● Exercise:
Copy every record exactly, leaving the pictures out.

● Source material:
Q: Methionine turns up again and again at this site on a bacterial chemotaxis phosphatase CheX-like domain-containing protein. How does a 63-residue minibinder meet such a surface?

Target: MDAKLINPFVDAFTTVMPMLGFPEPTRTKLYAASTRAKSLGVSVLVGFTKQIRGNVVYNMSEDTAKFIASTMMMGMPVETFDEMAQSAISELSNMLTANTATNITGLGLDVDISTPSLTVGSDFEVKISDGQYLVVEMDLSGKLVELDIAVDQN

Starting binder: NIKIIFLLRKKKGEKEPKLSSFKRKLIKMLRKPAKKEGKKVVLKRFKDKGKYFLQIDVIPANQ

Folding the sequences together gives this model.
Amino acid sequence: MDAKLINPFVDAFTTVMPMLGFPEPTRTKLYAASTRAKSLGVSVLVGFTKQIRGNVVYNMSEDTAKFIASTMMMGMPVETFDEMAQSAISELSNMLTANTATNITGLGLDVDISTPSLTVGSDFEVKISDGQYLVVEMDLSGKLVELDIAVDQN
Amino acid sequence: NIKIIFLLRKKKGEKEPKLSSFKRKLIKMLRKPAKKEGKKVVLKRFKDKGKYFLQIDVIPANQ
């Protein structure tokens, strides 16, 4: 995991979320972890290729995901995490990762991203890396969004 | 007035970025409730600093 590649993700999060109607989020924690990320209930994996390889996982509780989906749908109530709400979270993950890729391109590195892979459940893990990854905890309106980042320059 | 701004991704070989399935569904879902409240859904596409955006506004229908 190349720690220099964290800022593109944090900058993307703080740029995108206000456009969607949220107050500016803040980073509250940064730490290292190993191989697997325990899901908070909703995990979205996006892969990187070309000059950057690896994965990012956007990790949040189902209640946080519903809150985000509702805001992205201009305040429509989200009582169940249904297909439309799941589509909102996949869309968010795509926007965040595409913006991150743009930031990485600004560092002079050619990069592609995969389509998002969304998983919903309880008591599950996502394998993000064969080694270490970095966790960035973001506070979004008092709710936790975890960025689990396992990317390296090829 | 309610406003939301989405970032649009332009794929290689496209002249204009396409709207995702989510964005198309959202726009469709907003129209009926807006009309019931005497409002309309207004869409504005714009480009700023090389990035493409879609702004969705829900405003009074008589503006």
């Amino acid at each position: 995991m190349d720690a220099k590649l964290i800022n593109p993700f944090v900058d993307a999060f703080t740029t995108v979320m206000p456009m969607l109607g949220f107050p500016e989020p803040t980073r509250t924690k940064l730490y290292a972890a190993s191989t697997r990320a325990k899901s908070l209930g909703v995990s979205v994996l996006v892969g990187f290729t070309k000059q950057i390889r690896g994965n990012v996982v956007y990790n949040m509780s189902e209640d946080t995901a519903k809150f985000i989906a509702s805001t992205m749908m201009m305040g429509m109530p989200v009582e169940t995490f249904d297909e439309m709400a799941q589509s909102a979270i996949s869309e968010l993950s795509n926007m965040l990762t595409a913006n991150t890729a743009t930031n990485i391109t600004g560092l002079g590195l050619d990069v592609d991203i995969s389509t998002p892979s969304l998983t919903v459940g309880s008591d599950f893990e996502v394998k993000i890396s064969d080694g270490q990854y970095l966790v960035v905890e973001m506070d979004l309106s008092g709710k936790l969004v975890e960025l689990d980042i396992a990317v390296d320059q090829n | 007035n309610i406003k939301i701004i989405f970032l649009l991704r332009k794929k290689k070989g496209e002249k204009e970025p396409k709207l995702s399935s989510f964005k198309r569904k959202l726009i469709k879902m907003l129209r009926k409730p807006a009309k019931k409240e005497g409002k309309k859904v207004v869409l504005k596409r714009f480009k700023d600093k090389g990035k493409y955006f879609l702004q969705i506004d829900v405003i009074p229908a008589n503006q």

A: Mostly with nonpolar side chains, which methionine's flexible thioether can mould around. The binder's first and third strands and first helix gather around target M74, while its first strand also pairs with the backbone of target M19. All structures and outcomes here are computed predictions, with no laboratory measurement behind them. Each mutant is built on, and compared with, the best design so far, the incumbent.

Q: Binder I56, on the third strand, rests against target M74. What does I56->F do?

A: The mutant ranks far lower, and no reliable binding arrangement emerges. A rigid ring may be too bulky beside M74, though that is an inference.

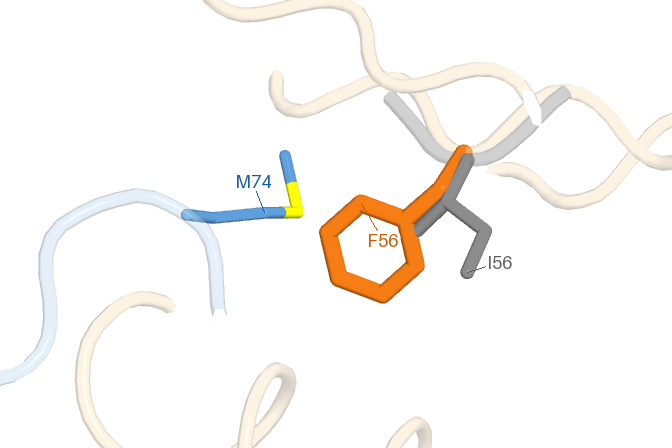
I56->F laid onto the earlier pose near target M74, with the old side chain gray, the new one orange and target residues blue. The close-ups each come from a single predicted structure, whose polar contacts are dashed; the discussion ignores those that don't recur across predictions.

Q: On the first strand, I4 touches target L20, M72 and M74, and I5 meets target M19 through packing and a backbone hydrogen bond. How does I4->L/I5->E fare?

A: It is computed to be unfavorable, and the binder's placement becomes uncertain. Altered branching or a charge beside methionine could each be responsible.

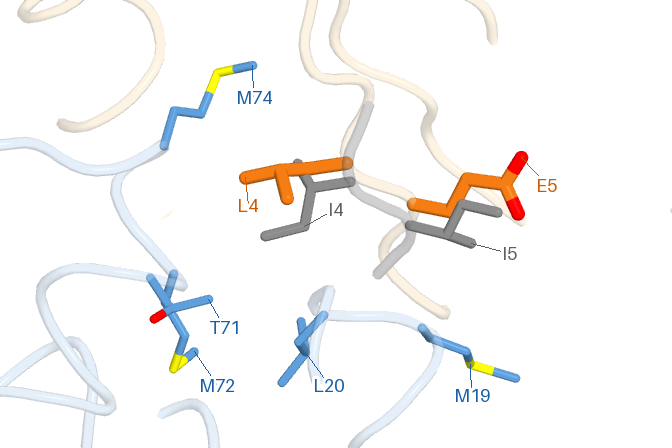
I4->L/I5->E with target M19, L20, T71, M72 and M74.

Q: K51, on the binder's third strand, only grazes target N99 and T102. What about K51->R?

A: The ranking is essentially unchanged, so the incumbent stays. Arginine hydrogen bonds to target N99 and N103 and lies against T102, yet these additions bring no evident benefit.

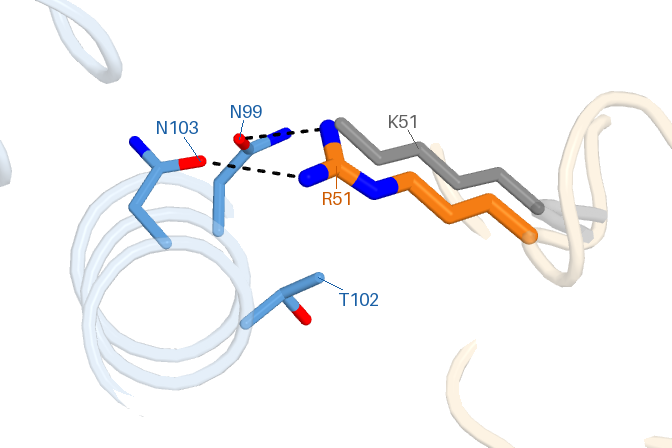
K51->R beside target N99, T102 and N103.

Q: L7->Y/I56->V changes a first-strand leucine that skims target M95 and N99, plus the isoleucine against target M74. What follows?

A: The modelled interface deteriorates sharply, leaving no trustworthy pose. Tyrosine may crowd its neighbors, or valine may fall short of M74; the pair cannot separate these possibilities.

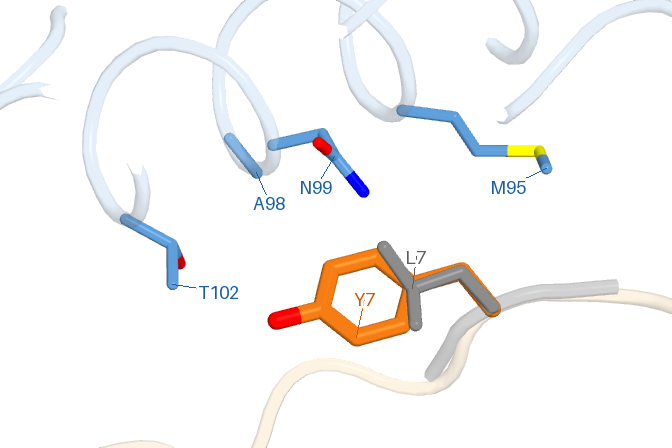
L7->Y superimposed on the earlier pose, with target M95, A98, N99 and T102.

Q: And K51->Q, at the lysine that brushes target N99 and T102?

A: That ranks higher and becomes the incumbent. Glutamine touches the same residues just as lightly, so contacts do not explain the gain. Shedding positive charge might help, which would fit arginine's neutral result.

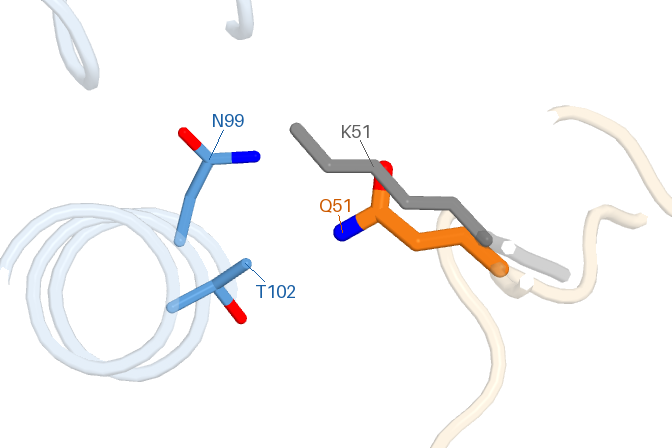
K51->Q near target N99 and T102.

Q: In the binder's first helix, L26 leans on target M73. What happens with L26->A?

● Result:
Q: Methionine turns up again and again at this site on a bacterial chemotaxis phosphatase CheX-like domain-containing protein. How does a 63-residue minibinder meet such a surface?

Target: MDAKLINPFVDAFTTVMPMLGFPEPTRTKLYAASTRAKSLGVSVLVGFTKQIRGNVVYNMSEDTAKFIASTMMMGMPVETFDEMAQSAISELSNMLTANTATNITGLGLDVDISTPSLTVGSDFEVKISDGQYLVVEMDLSGKLVELDIAVDQN

Starting binder: NIKIIFLLRKKKGEKEPKLSSFKRKLIKMLRKPAKKEGKKVVLKRFKDKGKYFLQIDVIPANQ

Folding the sequences together gives this model.
Amino acid sequence: MDAKLINPFVDAFTTVMPMLGFPEPTRTKLYAASTRAKSLGVSVLVGFTKQIRGNVVYNMSEDTAKFIASTMMMGMPVETFDEMAQSAISELSNMLTANTATNITGLGLDVDISTPSLTVGSDFEVKISDGQYLVVEMDLSGKLVELDIAVDQN
Amino acid sequence: NIKIIFLLRKKKGEKEPKLSSFKRKLIKMLRKPAKKEGKKVVLKRFKDKGKYFLQIDVIPANQ
């Protein structure tokens, strides 16, 4: 995991979320972890290729995901995490990762991203890396969004 | 007035970025409730600093 590649993700999060109607989020924690990320209930994996390889996982509780989906749908109530709400979270993950890729391109590195892979459940893990990854905890309106980042320059 | 701004991704070989399935569904879902409240859904596409955006506004229908 190349720690220099964290800022593109944090900058993307703080740029995108206000456009969607949220107050500016803040980073509250940064730490290292190993191989697997325990899901908070909703995990979205996006892969990187070309000059950057690896994965990012956007990790949040189902209640946080519903809150985000509702805001992205201009305040429509989200009582169940249904297909439309799941589509909102996949869309968010795509926007965040595409913006991150743009930031990485600004560092002079050619990069592609995969389509998002969304998983919903309880008591599950996502394998993000064969080694270490970095966790960035973001506070979004008092709710936790975890960025689990396992990317390296090829 | 309610406003939301989405970032649009332009794929290689496209002249204009396409709207995702989510964005198309959202726009469709907003129209009926807006009309019931005497409002309309207004869409504005714009480009700023090389990035493409879609702004969705829900405003009074008589503006």
């Amino acid at each position: 995991m190349d720690a220099k590649l964290i800022n593109p993700f944090v900058d993307a999060f703080t740029t995108v979320m206000p456009m969607l109607g949220f107050p500016e989020p803040t980073r509250t924690k940064l730490y290292a972890a190993s191989t697997r990320a325990k899901s908070l209930g909703v995990s979205v994996l996006v892969g990187f290729t070309k000059q950057i390889r690896g994965n990012v996982v956007y990790n949040m509780s189902e209640d946080t995901a519903k809150f985000i989906a509702s805001t992205m749908m201009m305040g429509m109530p989200v009582e169940t995490f249904d297909e439309m709400a799941q589509s909102a979270i996949s869309e968010l993950s795509n926007m965040l990762t595409a913006n991150t890729a743009t930031n990485i391109t600004g560092l002079g590195l050619d990069v592609d991203i995969s389509t998002p892979s969304l998983t919903v459940g309880s008591d599950f893990e996502v394998k993000i890396s064969d080694g270490q990854y970095l966790v960035v905890e973001m506070d979004l309106s008092g709710k936790l969004v975890e960025l689990d980042i396992a990317v390296d320059q090829n | 007035n309610i406003k939301i701004i989405f970032l649009l991704r332009k794929k290689k070989g496209e002249k204009e970025p396409k709207l995702s399935s989510f964005k198309r569904k959202l726009i469709k879902m907003l129209r009926k409730p807006a009309k019931k409240e005497g409002k309309k859904v207004v869409l504005k596409r714009f480009k700023d600093k090389g990035k493409y955006f879609l702004q969705i506004d829900v405003i009074p229908a008589n503006q």

A: Mostly with nonpolar side chains, which methionine's flexible thioether can mould around. The binder's first and third strands and first helix gather around target M74, while its first strand also pairs with the backbone of target M19. All structures and outcomes here are computed predictions, with no laboratory measurement behind them. Each mutant is built on, and compared with, the best design so far, the incumbent.

Q: Binder I56, on the third strand, rests against target M74. What does I56->F do?

A: The mutant ranks far lower, and no reliable binding arrangement emerges. A rigid ring may be too bulky beside M74, though that is an inference.

I56->F laid onto the earlier pose near target M74, with the old side chain gray, the new one orange and target residues blue. The close-ups each come from a single predicted structure, whose polar contacts are dashed; the discussion ignores those that don't recur across predictions.

Q: On the first strand, I4 touches target L20, M72 and M74, and I5 meets target M19 through packing and a backbone hydrogen bond. How does I4->L/I5->E fare?

A: It is computed to be unfavorable, and the binder's placement becomes uncertain. Altered branching or a charge beside methionine could each be responsible.

I4->L/I5->E with target M19, L20, T71, M72 and M74.

Q: K51, on the binder's third strand, only grazes target N99 and T102. What about K51->R?

A: The ranking is essentially unchanged, so the incumbent stays. Arginine hydrogen bonds to target N99 and N103 and lies against T102, yet these additions bring no evident benefit.

K51->R beside target N99, T102 and N103.

Q: L7->Y/I56->V changes a first-strand leucine that skims target M95 and N99, plus the isoleucine against target M74. What follows?

A: The modelled interface deteriorates sharply, leaving no trustworthy pose. Tyrosine may crowd its neighbors, or valine may fall short of M74; the pair cannot separate these possibilities.

L7->Y superimposed on the earlier pose, with target M95, A98, N99 and T102.

Q: And K51->Q, at the lysine that brushes target N99 and T102?

A: That ranks higher and becomes the incumbent. Glutamine touches the same residues just as lightly, so contacts do not explain the gain. Shedding positive charge might help, which would fit arginine's neutral result.

K51->Q near target N99 and T102.

Q: In the binder's first helix, L26 leans on target M73. What happens with L26->A?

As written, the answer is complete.